Every line below between the one holding "Structural biologist: Every" and the one holding "Structural biologist: Strongly", inclusive, should be copied exactly, and no other line.
◆ ◆ ◆ ◆ ◆
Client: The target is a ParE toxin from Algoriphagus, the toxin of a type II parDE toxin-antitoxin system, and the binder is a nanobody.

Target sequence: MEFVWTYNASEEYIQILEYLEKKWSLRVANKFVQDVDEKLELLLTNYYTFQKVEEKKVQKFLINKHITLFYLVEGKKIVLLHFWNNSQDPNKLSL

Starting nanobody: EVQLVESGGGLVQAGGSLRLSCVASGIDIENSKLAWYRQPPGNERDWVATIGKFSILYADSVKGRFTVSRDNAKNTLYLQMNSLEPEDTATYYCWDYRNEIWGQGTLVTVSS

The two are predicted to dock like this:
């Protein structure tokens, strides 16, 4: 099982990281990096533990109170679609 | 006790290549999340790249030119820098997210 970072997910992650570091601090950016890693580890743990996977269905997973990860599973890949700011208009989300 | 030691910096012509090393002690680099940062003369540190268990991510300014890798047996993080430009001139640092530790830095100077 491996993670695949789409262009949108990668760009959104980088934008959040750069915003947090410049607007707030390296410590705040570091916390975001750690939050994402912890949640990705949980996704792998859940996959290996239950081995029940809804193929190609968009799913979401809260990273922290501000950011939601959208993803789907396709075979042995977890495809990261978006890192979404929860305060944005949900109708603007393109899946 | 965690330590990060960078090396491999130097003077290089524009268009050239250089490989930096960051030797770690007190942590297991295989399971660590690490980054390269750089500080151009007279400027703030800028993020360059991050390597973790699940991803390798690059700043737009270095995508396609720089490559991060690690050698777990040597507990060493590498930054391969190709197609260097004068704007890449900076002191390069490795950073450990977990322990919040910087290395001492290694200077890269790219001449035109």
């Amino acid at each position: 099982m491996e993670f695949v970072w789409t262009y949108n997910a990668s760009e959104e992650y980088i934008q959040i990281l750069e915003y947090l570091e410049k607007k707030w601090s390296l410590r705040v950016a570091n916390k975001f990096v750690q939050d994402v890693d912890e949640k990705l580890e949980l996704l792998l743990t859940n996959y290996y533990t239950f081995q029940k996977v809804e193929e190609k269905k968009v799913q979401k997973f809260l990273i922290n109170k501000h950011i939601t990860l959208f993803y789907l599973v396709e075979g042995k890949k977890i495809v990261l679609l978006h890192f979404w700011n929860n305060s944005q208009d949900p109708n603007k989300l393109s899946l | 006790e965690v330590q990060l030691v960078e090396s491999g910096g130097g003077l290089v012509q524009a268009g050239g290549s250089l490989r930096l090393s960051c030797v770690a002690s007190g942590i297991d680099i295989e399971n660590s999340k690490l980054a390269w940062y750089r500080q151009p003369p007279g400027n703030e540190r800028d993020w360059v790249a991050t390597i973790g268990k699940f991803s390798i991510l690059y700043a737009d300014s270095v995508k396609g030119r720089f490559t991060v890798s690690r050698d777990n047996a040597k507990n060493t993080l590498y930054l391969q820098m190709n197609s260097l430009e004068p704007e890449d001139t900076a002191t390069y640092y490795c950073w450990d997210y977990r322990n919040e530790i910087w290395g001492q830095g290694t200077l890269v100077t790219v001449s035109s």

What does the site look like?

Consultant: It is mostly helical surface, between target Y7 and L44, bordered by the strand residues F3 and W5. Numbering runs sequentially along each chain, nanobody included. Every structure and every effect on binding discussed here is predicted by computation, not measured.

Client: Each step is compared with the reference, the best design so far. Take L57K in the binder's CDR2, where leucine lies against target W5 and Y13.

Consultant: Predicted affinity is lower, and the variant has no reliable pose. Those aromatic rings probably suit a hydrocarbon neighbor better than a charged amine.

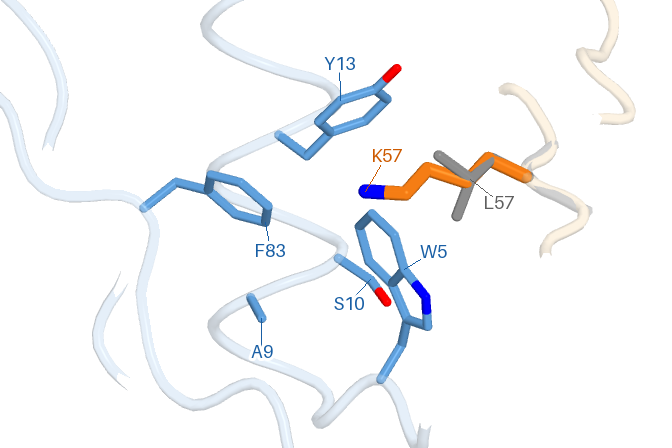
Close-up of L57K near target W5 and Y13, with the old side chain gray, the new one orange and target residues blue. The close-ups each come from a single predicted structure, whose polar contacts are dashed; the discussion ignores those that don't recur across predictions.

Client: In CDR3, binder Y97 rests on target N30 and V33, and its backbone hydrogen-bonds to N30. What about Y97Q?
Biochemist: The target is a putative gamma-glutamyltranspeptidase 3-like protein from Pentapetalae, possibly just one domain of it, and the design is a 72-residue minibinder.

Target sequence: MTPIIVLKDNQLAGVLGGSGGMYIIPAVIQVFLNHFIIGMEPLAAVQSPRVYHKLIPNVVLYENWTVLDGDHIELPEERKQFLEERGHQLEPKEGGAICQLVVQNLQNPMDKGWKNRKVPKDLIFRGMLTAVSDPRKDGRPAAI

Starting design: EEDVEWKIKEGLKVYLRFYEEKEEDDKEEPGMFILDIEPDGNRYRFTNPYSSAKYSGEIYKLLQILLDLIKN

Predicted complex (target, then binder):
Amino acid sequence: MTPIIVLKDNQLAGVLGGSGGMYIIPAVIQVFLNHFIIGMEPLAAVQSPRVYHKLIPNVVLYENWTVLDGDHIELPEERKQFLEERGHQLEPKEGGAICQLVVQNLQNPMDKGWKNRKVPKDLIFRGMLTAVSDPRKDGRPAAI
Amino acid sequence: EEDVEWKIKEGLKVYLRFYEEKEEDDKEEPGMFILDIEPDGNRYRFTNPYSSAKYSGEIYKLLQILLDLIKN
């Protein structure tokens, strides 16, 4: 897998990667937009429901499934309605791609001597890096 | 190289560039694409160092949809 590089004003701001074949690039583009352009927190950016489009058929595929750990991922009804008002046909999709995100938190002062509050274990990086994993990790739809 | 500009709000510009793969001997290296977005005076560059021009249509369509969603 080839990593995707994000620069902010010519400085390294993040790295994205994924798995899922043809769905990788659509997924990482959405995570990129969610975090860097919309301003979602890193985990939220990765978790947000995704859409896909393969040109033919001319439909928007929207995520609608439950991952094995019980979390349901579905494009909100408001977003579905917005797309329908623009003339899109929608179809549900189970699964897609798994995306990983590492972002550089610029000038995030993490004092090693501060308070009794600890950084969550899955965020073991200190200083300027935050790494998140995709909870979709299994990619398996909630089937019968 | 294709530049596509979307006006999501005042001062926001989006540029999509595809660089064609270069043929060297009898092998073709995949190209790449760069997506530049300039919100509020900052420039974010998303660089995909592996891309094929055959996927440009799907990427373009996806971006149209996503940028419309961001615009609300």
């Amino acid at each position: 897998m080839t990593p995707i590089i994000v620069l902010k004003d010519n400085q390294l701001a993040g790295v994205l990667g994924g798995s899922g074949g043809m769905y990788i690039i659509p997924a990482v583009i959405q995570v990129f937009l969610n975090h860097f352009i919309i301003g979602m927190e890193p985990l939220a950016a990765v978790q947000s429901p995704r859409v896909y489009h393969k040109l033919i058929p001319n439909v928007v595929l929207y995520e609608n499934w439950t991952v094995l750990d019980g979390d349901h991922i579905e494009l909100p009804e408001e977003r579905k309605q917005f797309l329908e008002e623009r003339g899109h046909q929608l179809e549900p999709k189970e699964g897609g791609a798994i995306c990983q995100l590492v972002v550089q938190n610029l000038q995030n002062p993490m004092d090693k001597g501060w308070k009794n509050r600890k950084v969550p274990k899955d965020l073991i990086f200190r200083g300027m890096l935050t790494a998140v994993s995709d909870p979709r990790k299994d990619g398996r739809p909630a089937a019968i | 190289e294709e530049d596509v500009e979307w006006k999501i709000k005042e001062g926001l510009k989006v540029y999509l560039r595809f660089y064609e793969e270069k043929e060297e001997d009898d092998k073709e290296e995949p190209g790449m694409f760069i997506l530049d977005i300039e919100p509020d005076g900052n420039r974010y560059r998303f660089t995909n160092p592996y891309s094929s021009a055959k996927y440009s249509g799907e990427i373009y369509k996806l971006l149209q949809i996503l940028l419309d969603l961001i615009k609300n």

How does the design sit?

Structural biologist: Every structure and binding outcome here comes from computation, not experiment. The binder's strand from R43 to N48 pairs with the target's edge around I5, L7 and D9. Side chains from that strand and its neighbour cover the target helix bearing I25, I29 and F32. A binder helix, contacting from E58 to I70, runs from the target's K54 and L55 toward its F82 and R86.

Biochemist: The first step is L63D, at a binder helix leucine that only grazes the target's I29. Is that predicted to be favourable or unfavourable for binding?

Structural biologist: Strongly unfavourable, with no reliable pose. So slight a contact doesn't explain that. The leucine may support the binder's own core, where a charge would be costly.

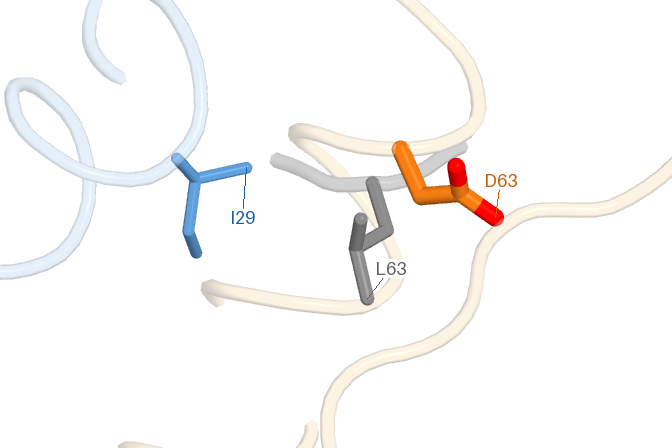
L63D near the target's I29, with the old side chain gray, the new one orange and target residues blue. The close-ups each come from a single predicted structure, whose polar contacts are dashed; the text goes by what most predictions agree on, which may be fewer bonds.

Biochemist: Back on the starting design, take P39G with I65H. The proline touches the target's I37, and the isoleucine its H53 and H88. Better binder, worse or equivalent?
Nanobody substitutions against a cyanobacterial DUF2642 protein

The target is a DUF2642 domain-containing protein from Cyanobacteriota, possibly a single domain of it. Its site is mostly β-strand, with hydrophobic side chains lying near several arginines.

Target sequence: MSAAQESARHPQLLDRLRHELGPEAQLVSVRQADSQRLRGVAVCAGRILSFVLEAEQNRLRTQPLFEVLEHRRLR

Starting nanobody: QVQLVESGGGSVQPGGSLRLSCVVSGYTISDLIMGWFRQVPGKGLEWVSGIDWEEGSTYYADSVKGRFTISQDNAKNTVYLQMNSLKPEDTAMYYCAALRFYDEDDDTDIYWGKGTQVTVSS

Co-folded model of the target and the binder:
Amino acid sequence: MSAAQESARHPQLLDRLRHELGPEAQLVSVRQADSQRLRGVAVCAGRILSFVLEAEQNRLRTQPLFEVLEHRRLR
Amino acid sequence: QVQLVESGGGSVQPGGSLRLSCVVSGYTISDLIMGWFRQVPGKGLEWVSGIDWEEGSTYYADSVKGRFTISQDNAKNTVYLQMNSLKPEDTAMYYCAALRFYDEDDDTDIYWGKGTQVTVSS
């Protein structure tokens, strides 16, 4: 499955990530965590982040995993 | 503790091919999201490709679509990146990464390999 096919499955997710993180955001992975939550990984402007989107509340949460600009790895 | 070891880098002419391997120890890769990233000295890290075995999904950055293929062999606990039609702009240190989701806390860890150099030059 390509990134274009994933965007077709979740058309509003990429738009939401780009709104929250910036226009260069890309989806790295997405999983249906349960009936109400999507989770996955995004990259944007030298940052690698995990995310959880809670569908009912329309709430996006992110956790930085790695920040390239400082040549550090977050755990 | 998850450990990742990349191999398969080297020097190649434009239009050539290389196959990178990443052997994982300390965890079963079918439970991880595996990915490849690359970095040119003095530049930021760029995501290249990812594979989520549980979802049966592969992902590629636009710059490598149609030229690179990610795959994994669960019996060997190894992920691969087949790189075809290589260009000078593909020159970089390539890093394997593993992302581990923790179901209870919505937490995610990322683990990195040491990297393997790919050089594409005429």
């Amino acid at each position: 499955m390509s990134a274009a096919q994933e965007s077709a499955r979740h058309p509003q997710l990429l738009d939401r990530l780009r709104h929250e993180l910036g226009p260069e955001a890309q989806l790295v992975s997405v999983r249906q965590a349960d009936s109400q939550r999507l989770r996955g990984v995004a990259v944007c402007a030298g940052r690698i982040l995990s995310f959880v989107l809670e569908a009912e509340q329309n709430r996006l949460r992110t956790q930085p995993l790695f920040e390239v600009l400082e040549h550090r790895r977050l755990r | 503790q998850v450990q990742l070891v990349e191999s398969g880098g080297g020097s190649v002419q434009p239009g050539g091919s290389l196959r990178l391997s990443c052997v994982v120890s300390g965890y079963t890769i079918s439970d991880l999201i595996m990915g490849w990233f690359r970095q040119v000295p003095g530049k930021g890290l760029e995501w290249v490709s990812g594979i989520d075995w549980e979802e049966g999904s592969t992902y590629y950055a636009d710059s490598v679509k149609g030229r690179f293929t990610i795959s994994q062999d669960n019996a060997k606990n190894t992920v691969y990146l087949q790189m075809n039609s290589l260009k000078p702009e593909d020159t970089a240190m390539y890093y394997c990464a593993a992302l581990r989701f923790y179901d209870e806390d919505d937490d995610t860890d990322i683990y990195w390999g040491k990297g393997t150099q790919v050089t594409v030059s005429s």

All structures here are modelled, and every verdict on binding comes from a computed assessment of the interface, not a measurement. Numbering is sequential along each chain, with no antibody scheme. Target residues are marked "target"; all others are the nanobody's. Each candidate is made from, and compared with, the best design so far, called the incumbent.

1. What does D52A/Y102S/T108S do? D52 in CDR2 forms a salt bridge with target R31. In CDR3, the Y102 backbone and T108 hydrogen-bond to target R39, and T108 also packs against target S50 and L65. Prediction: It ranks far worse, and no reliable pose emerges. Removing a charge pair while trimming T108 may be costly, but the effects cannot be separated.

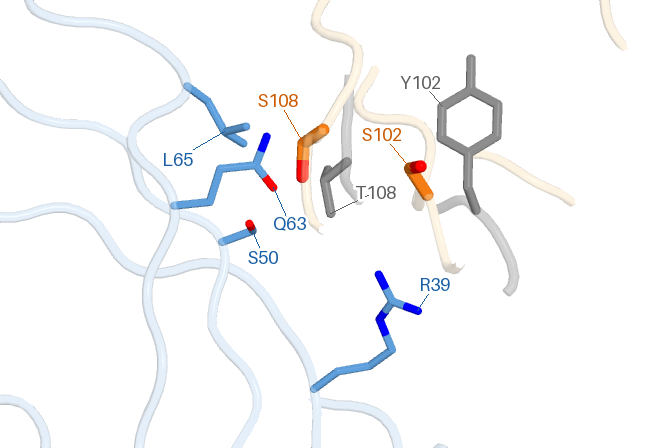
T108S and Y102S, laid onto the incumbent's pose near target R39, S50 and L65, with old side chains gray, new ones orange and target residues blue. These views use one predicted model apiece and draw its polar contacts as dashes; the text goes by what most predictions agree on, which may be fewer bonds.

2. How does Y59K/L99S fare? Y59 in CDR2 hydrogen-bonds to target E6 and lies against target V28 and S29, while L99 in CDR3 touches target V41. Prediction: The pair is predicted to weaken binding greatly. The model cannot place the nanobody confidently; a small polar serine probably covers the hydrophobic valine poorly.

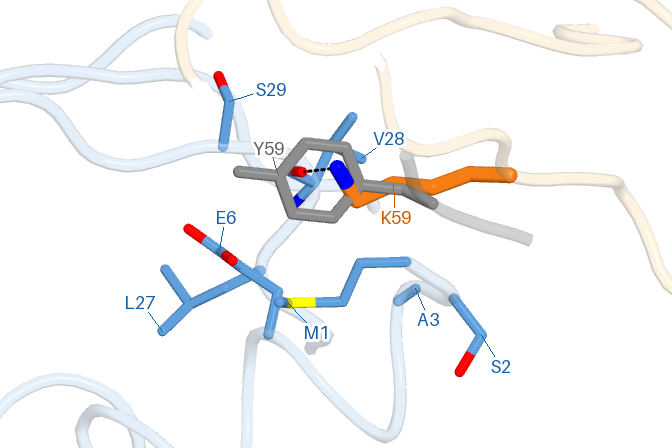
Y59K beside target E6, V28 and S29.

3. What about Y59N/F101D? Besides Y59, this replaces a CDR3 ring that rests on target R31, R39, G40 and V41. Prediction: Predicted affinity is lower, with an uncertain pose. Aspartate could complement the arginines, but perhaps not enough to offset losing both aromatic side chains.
◆ ◆ ◆ ◆ ◆
* _Solution_:
Structural biologist: Every structure and binding outcome here comes from computation, not experiment. The binder's strand from R43 to N48 pairs with the target's edge around I5, L7 and D9. Side chains from that strand and its neighbour cover the target helix bearing I25, I29 and F32. A binder helix, contacting from E58 to I70, runs from the target's K54 and L55 toward its F82 and R86.

Biochemist: The first step is L63D, at a binder helix leucine that only grazes the target's I29. Is that predicted to be favourable or unfavourable for binding?

Structural biologist: Strongly unfavourable, with no reliable pose. So slight a contact doesn't explain that. The leucine may support the binder's own core, where a charge would be costly.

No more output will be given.